### Task
Return, from the lines below, each one that includes the word "laid".

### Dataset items
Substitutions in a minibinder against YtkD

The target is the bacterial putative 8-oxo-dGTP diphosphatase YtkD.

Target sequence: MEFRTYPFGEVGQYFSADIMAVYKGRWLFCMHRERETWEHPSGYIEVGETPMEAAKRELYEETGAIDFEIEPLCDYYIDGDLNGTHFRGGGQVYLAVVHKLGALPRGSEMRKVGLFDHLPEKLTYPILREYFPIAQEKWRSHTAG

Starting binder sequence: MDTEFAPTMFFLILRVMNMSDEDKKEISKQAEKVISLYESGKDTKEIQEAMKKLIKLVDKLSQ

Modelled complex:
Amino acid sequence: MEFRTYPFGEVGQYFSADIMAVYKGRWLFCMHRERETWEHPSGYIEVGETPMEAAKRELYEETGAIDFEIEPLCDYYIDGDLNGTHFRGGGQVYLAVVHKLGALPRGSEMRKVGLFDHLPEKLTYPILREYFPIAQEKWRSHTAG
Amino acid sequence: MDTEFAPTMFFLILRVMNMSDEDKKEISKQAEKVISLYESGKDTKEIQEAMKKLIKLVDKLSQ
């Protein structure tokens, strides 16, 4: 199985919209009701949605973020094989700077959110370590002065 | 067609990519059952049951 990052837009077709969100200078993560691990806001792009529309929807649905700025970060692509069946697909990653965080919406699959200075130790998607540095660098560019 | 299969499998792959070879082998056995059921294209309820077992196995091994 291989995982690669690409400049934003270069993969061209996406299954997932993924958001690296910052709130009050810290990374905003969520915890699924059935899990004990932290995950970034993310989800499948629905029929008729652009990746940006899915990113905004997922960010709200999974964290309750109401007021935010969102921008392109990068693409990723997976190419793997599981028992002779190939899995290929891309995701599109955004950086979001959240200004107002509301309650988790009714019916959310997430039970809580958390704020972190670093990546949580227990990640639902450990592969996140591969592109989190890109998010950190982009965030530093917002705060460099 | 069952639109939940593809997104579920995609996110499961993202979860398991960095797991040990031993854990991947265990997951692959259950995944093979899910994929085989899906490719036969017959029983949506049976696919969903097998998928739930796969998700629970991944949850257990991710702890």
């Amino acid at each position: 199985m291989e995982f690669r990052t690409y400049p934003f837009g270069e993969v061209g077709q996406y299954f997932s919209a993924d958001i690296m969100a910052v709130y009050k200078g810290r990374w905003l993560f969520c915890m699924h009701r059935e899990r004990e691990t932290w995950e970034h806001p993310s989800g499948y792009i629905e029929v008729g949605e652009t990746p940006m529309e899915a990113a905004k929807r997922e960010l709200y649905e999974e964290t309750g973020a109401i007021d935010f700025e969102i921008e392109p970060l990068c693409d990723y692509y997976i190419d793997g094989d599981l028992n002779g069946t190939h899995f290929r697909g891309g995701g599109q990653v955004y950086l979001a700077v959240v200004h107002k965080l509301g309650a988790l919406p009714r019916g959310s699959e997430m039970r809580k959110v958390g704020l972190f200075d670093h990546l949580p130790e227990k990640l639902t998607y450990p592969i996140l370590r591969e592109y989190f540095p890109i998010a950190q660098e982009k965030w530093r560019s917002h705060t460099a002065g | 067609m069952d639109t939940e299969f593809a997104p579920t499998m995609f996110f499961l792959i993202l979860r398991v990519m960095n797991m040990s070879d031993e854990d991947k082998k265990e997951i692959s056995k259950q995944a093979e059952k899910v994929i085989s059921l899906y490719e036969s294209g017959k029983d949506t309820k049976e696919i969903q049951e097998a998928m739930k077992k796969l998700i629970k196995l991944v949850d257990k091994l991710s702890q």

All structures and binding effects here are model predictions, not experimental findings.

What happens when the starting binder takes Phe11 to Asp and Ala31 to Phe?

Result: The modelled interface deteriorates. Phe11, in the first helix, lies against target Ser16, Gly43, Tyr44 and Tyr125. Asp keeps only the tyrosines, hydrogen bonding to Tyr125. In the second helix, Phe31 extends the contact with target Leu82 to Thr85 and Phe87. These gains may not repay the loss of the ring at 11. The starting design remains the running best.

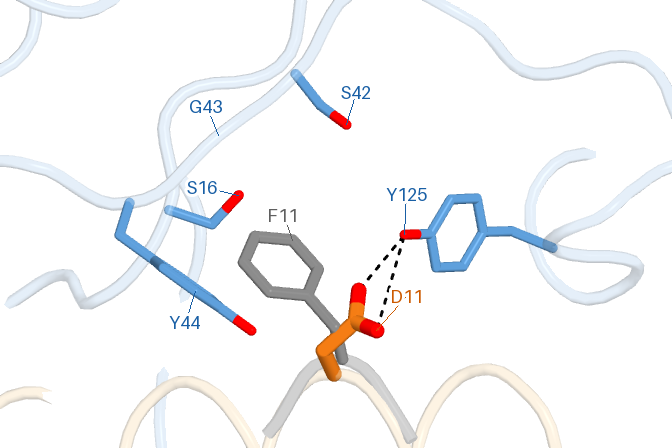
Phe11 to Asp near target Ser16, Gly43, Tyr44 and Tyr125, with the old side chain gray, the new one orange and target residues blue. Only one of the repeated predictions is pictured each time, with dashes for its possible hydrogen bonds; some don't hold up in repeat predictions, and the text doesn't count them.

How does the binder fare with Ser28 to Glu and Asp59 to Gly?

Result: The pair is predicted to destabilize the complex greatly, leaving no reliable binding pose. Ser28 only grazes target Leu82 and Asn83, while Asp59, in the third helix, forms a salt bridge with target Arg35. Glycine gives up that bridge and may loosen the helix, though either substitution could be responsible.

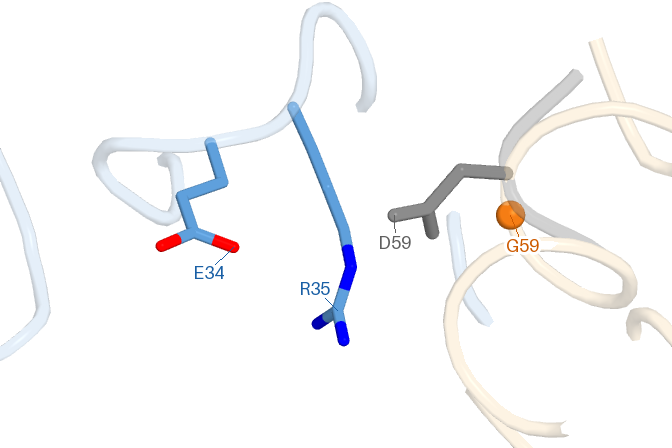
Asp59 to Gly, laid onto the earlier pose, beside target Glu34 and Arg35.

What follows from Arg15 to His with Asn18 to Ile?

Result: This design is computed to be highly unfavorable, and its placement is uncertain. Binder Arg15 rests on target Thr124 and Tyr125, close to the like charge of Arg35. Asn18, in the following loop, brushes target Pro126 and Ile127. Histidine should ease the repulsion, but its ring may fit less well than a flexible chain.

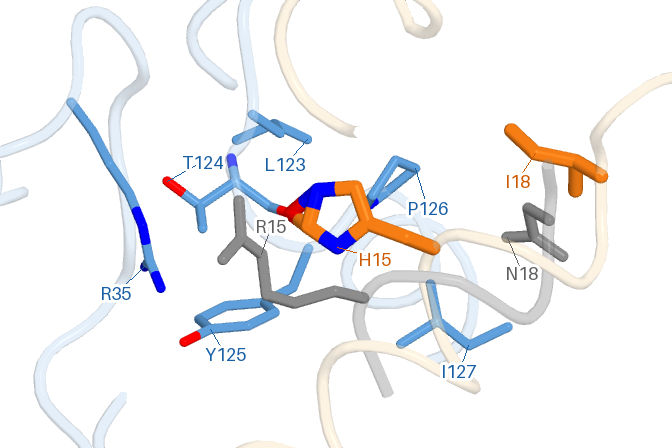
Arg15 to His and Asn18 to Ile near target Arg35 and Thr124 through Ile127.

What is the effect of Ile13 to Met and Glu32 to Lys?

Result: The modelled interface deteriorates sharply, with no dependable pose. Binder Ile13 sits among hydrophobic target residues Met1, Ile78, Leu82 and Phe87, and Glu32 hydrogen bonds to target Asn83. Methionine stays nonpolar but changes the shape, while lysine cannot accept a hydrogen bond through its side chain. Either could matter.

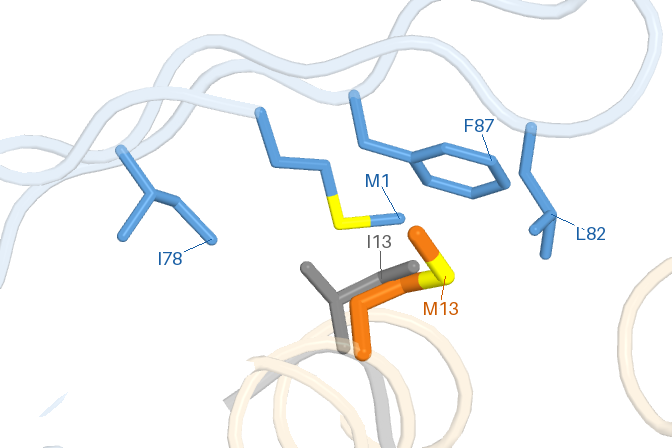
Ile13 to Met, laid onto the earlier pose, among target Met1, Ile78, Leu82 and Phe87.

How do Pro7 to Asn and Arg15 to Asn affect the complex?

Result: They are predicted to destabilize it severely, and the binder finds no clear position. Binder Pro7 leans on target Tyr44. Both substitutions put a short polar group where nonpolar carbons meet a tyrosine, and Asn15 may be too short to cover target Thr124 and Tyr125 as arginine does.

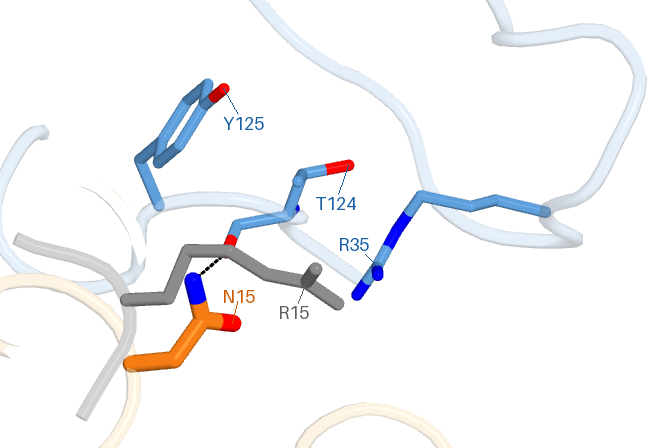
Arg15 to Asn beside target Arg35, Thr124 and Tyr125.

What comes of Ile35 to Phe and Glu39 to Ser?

### Task solution
Asp59 to Gly, laid onto the earlier pose, beside target Glu34 and Arg35.
Ile13 to Met, laid onto the earlier pose, among target Met1, Ile78, Leu82 and Phe87.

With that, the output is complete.